== Material for this exercise ==
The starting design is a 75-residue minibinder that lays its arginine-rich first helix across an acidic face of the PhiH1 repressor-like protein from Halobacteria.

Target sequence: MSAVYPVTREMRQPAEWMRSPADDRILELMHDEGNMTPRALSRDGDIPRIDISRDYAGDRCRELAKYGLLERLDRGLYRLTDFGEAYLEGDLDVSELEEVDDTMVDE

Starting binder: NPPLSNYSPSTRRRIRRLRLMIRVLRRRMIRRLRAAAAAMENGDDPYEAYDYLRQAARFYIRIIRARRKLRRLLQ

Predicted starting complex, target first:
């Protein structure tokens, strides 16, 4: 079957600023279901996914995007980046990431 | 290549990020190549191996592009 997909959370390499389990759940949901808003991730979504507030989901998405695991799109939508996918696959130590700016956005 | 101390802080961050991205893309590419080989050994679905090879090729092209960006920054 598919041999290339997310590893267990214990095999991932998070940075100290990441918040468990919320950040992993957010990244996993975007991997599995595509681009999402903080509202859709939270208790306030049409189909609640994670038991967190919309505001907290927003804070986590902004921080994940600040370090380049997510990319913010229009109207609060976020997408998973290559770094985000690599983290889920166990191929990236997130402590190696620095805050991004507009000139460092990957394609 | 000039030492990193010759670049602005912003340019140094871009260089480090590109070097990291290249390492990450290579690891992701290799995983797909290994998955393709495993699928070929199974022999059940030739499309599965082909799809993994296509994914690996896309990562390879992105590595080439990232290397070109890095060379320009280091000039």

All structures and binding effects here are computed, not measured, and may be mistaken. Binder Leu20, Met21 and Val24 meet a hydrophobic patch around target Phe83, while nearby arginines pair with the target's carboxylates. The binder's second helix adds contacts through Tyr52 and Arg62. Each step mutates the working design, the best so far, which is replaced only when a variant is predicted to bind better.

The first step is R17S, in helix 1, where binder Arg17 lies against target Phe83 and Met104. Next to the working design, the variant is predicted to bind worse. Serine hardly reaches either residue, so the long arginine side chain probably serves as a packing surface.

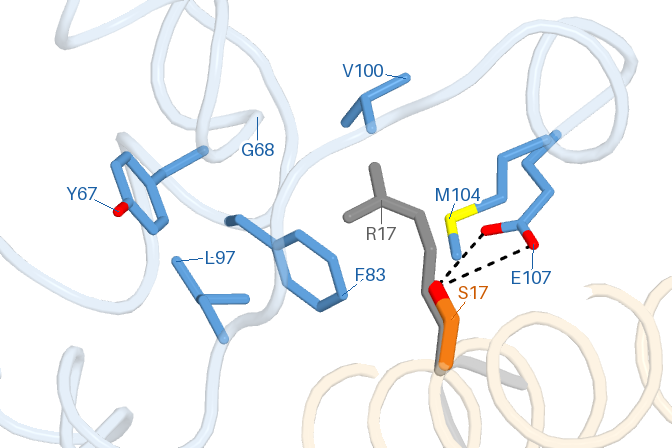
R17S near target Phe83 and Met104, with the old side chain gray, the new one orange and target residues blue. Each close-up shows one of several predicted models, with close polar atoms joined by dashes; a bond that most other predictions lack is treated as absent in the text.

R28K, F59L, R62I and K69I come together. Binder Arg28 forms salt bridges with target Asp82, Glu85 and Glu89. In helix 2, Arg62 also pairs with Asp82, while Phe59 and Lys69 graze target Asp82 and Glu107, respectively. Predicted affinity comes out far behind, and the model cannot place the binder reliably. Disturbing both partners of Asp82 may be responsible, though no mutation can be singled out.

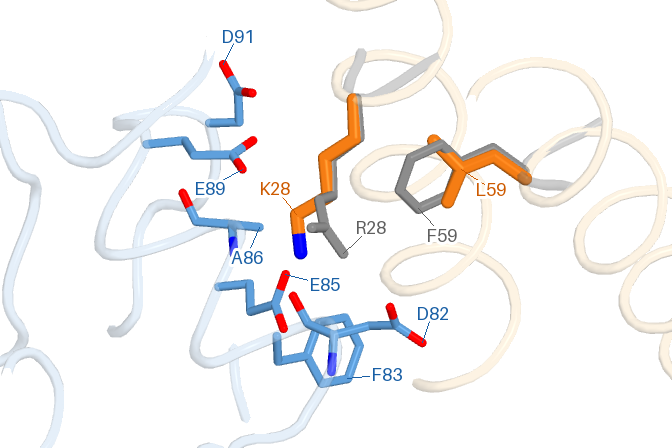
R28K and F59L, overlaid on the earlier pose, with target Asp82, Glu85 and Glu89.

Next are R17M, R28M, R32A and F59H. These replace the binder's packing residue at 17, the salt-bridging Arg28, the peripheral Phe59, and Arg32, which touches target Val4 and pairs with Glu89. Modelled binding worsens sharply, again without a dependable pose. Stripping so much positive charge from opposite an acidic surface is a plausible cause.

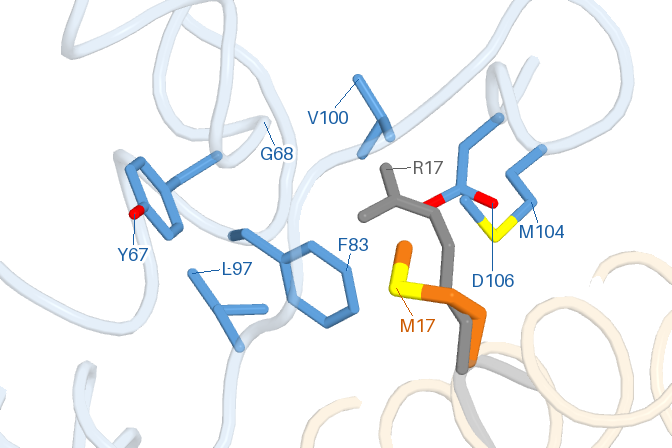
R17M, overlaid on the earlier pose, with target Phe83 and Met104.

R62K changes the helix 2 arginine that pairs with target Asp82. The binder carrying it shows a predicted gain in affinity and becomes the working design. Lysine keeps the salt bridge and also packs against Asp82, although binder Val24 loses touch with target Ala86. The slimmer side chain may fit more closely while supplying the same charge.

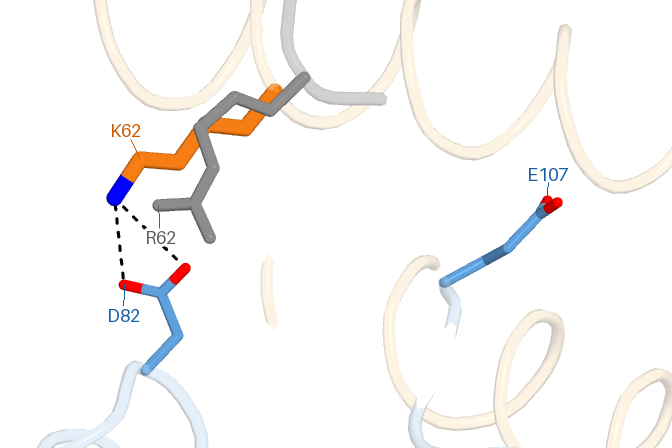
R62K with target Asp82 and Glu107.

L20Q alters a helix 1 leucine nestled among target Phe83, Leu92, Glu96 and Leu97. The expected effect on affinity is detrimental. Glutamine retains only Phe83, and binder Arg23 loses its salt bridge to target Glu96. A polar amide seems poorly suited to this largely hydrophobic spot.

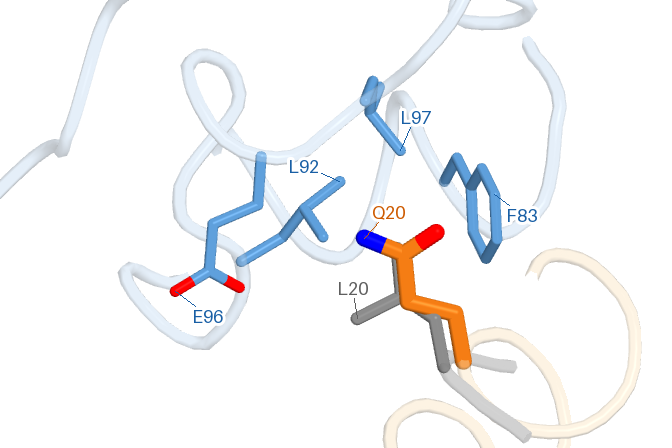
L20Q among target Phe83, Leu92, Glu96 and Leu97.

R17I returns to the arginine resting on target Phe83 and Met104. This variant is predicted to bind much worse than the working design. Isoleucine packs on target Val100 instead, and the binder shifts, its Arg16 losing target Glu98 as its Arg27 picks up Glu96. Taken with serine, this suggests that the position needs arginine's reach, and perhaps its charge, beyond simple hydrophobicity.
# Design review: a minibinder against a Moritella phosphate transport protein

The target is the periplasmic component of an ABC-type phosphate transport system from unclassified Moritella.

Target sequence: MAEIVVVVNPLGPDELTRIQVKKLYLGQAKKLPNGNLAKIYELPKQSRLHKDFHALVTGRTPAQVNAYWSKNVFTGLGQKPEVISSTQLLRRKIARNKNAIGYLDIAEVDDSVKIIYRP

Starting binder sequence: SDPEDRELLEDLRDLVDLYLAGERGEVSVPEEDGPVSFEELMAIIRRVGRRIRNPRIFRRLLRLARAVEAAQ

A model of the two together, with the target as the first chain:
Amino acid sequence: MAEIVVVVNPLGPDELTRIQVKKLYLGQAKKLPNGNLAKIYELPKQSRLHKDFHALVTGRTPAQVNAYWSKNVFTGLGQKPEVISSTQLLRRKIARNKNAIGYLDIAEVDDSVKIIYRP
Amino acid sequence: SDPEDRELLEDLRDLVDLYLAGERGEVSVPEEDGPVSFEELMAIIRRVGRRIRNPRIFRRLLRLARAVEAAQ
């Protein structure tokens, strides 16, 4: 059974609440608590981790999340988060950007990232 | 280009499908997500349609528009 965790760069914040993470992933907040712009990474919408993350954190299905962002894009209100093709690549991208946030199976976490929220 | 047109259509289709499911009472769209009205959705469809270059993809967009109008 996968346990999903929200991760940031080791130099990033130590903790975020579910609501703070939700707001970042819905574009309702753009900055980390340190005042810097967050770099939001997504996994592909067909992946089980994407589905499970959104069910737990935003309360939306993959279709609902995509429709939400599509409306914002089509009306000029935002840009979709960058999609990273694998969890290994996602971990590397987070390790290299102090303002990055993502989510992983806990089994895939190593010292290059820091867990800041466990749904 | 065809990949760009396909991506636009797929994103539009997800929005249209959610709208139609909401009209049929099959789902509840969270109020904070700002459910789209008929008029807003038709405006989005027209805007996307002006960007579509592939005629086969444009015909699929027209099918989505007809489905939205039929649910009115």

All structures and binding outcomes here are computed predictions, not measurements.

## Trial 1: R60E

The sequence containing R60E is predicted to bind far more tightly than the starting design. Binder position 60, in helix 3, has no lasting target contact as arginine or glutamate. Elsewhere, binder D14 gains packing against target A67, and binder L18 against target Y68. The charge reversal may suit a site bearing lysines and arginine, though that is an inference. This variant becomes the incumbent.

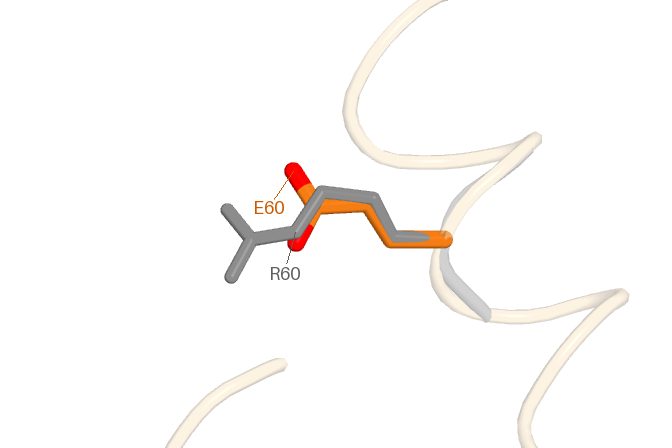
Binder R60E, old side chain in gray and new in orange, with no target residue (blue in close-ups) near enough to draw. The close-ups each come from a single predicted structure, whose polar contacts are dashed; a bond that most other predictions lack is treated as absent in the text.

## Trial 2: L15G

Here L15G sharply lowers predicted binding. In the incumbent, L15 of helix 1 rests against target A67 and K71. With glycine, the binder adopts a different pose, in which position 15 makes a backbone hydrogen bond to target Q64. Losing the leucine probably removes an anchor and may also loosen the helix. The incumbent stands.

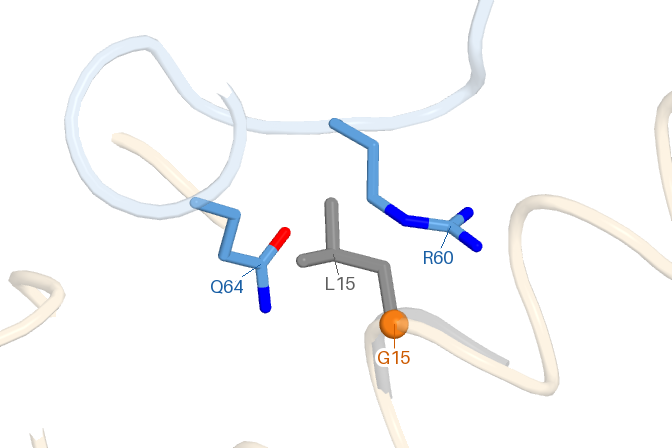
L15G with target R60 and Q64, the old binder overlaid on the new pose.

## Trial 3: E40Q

== What you have to do ==
From the line containing "Here L15G sharply" down to the end of the listing above, every line is to be returned exactly, though the pictures are not.

== Solution below ==
Here L15G sharply lowers predicted binding. In the incumbent, L15 of helix 1 rests against target A67 and K71. With glycine, the binder adopts a different pose, in which position 15 makes a backbone hydrogen bond to target Q64. Losing the leucine probably removes an anchor and may also loosen the helix. The incumbent stands.

L15G with target R60 and Q64, the old binder overlaid on the new pose.

## Trial 3: E40Q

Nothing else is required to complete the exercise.